Our last book, Structuring Confluence, concentrated on the multiple geographic scales of a place: for instance, how a place can be simultaneously in an industrial zone and also an urban neighborhood, as well as part of a regional ecosystem. How all these forces are brought together defines a project.

This book will concentrate on the multiple time scales and collaborations required to enable change and growth, including collaborations with our non-human partners, which will allow projects to evolve over time. Whereas Structuring Confluence primarily concerned space, Dynamic Geographies primarily concerns time.

Making these dynamic geographies will require a new landscape aesthetic, requiring a fundamental change in how the public perceives landscapes, how we as designers design them, and how they are managed by various agencies and other organizations.

This book seeks to address these perceptions with a series of our projects as examples—one for each of our 20 years in business.
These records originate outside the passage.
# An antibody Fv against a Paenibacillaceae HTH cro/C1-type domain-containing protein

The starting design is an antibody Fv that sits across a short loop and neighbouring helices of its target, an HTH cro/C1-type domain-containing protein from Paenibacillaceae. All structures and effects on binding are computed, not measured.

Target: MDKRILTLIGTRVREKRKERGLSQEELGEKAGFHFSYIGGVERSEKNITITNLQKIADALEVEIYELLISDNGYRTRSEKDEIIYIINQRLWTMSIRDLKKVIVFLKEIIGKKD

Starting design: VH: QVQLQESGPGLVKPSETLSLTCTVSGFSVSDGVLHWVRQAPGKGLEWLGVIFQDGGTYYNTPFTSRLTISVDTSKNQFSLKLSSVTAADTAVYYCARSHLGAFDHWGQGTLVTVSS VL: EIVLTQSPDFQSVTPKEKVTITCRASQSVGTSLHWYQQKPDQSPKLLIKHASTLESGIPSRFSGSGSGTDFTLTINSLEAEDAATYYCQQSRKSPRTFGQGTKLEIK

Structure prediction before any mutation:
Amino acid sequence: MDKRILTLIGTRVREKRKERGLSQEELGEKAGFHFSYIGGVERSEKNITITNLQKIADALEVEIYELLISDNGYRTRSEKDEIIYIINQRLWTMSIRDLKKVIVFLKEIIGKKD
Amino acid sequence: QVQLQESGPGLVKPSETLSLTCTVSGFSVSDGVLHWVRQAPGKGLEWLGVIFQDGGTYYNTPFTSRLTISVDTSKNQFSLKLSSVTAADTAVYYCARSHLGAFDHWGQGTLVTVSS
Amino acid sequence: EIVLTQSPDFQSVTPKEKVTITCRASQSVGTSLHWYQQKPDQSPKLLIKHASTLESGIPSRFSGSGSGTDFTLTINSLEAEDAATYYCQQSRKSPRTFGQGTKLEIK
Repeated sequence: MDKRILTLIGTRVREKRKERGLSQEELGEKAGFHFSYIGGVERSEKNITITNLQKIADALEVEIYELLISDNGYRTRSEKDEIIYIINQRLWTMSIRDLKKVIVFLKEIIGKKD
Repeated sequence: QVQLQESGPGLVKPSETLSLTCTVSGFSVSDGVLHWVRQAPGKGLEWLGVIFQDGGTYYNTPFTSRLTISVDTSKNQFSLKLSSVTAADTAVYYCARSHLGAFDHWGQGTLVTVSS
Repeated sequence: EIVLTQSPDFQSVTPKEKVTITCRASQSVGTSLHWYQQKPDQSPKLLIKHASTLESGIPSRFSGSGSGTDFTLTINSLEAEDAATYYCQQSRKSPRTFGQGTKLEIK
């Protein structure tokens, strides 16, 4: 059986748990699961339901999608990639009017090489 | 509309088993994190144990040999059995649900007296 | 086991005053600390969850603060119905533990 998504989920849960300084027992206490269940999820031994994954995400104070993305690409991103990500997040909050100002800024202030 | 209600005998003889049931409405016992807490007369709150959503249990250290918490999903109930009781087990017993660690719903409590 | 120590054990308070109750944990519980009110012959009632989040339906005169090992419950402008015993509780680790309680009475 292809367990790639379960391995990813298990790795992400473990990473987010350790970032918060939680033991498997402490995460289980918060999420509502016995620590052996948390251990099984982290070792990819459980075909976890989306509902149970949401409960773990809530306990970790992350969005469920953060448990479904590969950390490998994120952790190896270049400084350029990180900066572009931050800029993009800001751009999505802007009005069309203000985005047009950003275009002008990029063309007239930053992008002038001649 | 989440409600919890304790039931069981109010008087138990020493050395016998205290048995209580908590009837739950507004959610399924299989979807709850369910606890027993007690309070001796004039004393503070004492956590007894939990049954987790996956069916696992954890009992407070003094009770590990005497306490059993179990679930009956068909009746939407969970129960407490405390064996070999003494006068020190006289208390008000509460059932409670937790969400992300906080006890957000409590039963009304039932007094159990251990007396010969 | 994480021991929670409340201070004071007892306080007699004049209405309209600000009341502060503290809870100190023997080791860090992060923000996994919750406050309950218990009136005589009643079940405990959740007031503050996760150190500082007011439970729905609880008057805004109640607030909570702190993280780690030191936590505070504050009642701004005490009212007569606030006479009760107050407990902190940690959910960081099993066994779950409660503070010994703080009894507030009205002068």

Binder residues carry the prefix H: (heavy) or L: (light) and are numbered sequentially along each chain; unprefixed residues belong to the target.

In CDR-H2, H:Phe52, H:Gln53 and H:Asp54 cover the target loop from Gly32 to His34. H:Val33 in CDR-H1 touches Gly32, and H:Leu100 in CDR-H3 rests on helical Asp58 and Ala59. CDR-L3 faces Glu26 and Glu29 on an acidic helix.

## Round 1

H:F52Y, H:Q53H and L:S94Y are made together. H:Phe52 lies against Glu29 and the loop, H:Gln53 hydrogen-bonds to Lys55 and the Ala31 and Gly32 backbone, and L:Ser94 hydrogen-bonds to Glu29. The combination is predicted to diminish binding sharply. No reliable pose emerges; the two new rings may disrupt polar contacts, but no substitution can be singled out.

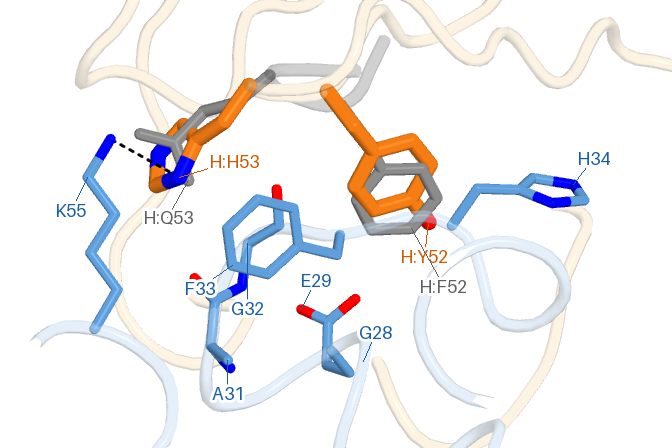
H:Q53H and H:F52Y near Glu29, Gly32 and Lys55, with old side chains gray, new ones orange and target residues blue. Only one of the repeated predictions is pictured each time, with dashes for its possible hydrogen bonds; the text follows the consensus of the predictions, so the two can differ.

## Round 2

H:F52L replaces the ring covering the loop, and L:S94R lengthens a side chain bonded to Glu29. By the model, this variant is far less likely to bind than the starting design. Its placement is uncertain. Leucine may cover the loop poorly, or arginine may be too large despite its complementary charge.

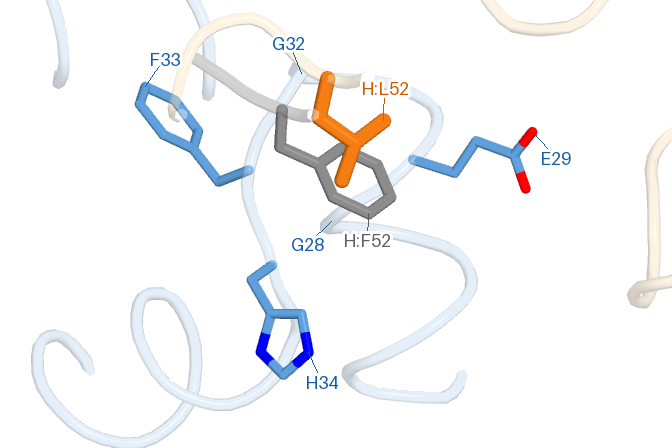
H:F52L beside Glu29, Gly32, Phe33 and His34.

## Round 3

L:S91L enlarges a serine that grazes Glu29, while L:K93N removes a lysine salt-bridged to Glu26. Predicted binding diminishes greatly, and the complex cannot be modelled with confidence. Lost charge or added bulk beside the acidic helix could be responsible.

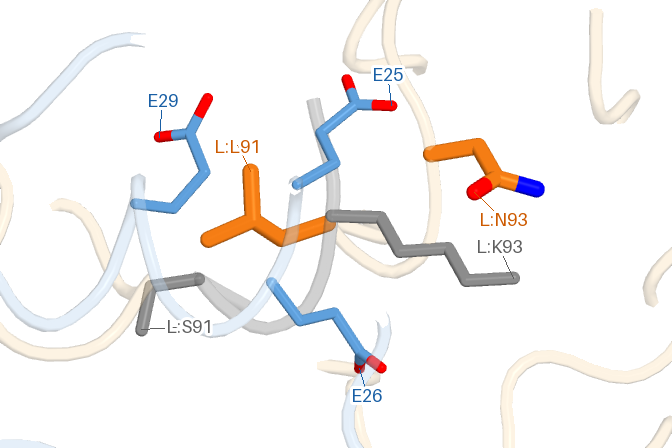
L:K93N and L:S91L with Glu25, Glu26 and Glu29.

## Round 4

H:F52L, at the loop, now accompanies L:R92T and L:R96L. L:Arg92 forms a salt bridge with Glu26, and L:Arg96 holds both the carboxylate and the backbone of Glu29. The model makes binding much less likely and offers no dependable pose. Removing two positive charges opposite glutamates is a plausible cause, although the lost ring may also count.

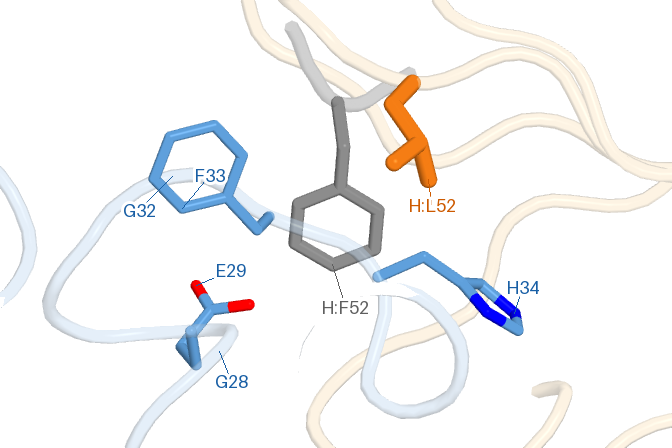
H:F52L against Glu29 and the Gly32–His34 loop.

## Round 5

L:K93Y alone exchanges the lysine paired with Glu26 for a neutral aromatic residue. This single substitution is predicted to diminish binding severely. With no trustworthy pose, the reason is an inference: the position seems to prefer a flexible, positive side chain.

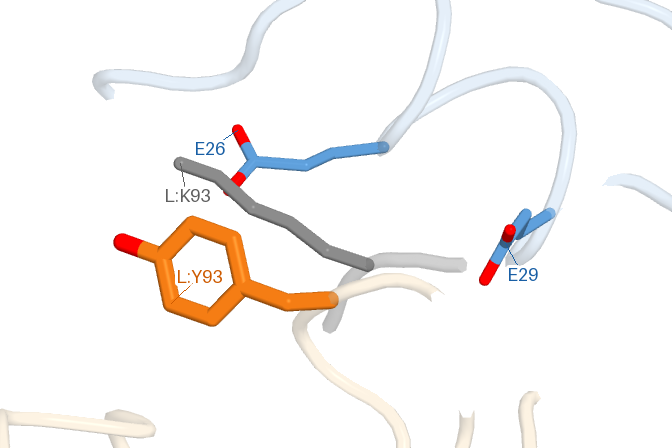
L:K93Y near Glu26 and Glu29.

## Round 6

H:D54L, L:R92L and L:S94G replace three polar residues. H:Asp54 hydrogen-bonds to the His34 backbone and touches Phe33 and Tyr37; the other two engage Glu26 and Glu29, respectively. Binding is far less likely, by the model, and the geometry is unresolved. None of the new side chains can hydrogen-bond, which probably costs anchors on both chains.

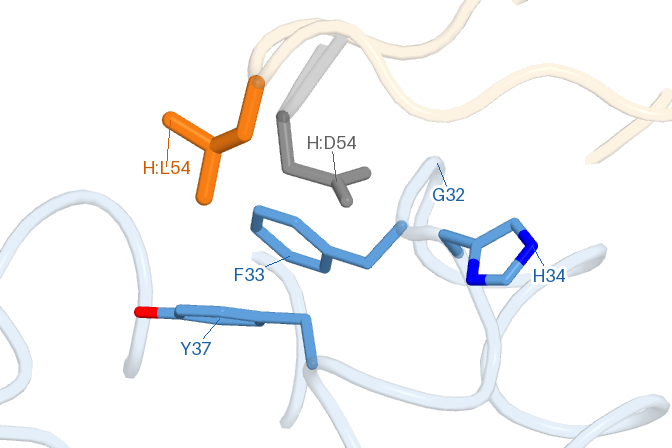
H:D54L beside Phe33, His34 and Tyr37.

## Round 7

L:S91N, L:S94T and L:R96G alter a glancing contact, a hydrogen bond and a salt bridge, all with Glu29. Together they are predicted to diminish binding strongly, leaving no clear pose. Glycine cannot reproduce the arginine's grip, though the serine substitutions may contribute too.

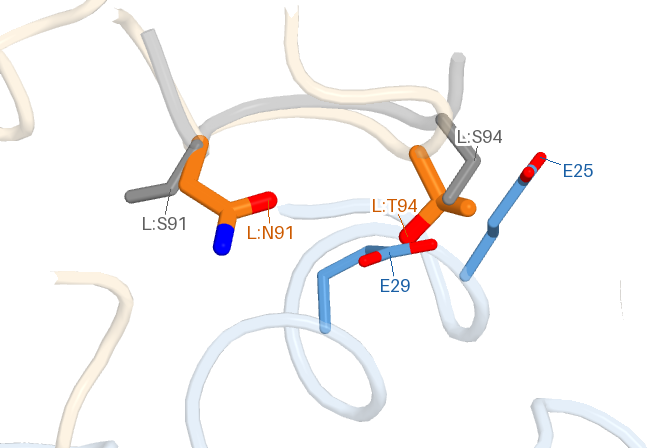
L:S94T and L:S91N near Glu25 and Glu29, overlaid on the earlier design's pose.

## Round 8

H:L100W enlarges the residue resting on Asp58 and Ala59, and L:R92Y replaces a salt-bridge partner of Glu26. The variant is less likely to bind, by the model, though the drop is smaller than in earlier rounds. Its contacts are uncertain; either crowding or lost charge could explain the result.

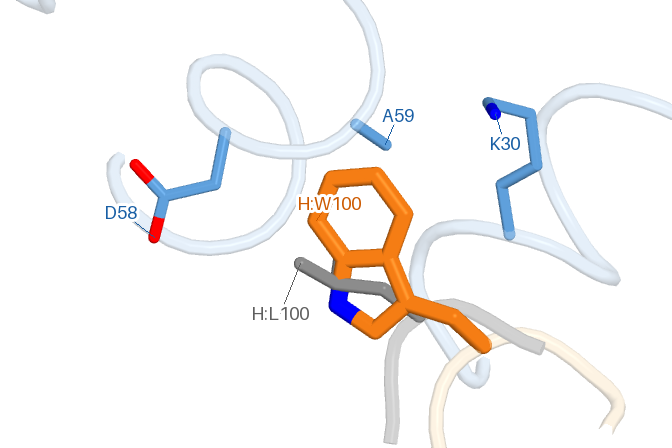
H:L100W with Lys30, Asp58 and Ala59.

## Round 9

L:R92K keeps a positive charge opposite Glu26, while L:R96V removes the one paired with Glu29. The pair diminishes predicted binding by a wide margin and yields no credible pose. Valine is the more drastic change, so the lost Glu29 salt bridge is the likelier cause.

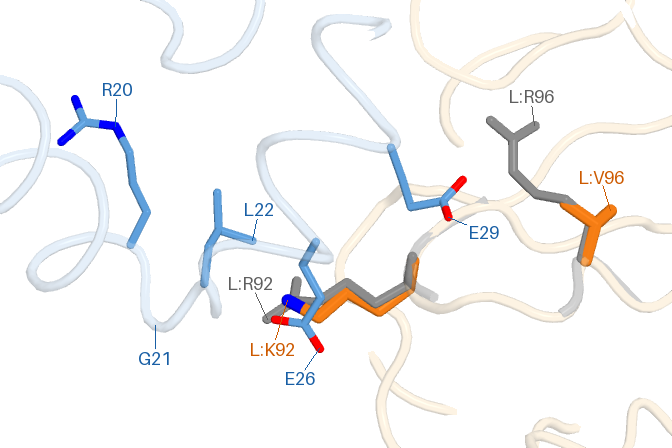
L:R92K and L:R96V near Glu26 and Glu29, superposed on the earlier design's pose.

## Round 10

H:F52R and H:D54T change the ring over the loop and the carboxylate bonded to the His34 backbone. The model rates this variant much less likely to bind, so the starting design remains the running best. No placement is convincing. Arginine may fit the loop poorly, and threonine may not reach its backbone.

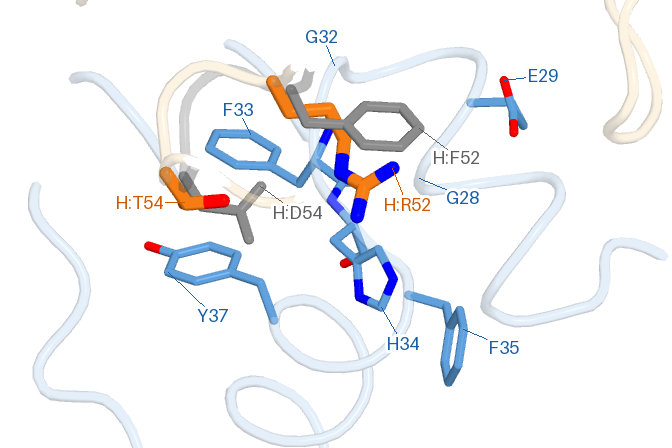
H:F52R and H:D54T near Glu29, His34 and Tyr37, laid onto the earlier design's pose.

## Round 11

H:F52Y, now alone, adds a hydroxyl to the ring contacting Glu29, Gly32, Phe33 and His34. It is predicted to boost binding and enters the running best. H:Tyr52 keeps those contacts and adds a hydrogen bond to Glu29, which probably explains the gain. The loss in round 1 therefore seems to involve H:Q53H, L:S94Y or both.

The book elaborates three types of overlapping geographies: Visible Geographies, Layered Geographies and Unleashing Geographies.

Visible geographies bring to light the hidden or invisible forces acting on a site to create an experience based on those forces. While these projects may improve the immediate site ecology—increasing permeability and diversifying plant types for instance—they still rely on conventional maintenance strategies, which is to basically treat the park as a garden. Since we believe that seeing and experiencing leads to awareness and understanding, we construct our “garden” designs to help the public understand the relation of their neighborhood to the world around them. Through created evidence we lead visitors to a greater understanding of the cultural and/or physical forces acting on the site and its relation to a larger whole.

Layered geographies build on the ideas of visible geographies, but takes them further, actively bringing social and biodiversity together. Longer-term planning and longer- lasting habitats are threads woven into new community fabric. And often what is not changed is as important as what is changed. These projects are strategic and about supporting the evolution of communities, as well as thinking hard about potential long-term consequences of physical change, not just the immediate benefits. This requires an understanding of the underlying values a plan represents, and who is represented in those values.

Unleashing geographies allows for areas of non- human agency within a project, intentionally creating landscapes that will evolve and change over longer time periods, embedding ecologies in the city for generations, in tandem with areas of more intense human management. As our species expands, leaving room for other species and processes we do not fully understand to continue to evolve and develop is critical. If in our hubris we insist on controlling everything the mass extinction currently underway will continue. Finding ways to integrate these ecologies on small as well as large sites to create larger networks is the challenge.

Our world grows out of our collective decisions, many of which are inherited. Nature is resilient—she will keep going with or without us. If we want her to keep providing the things we value, —shade, fresh air, stormwater management, a reliable climate a beautiful diversity of species,—we need to notice the strain she is under, the disruptions we have caused and the resulting mass extinctions of both plant and animal species. This is a time to think and reflect on the consequences of our actions, and then to act with both the short and long term in mind. As landscape architects we are privileged to bear witness to community aspirations and struggles as people work to bring desired change to their communities. What I have learned from listening and engaging these diverse constituencies, is the importance of bringing time more forcefully into decision making—not only for short term needs but also for the benefit of the next generations. We need to elevate and fund the long process of nurturing functioning ecosystems, for humans and other species. We need to let more complex places grow for all species to thrive.

There are many heroes whose persistence and perseverance and passion helps forge our communities. This book is dedicated to them as well as the web of forces that brings us all together and will persist, with us or without us, for millions of years.”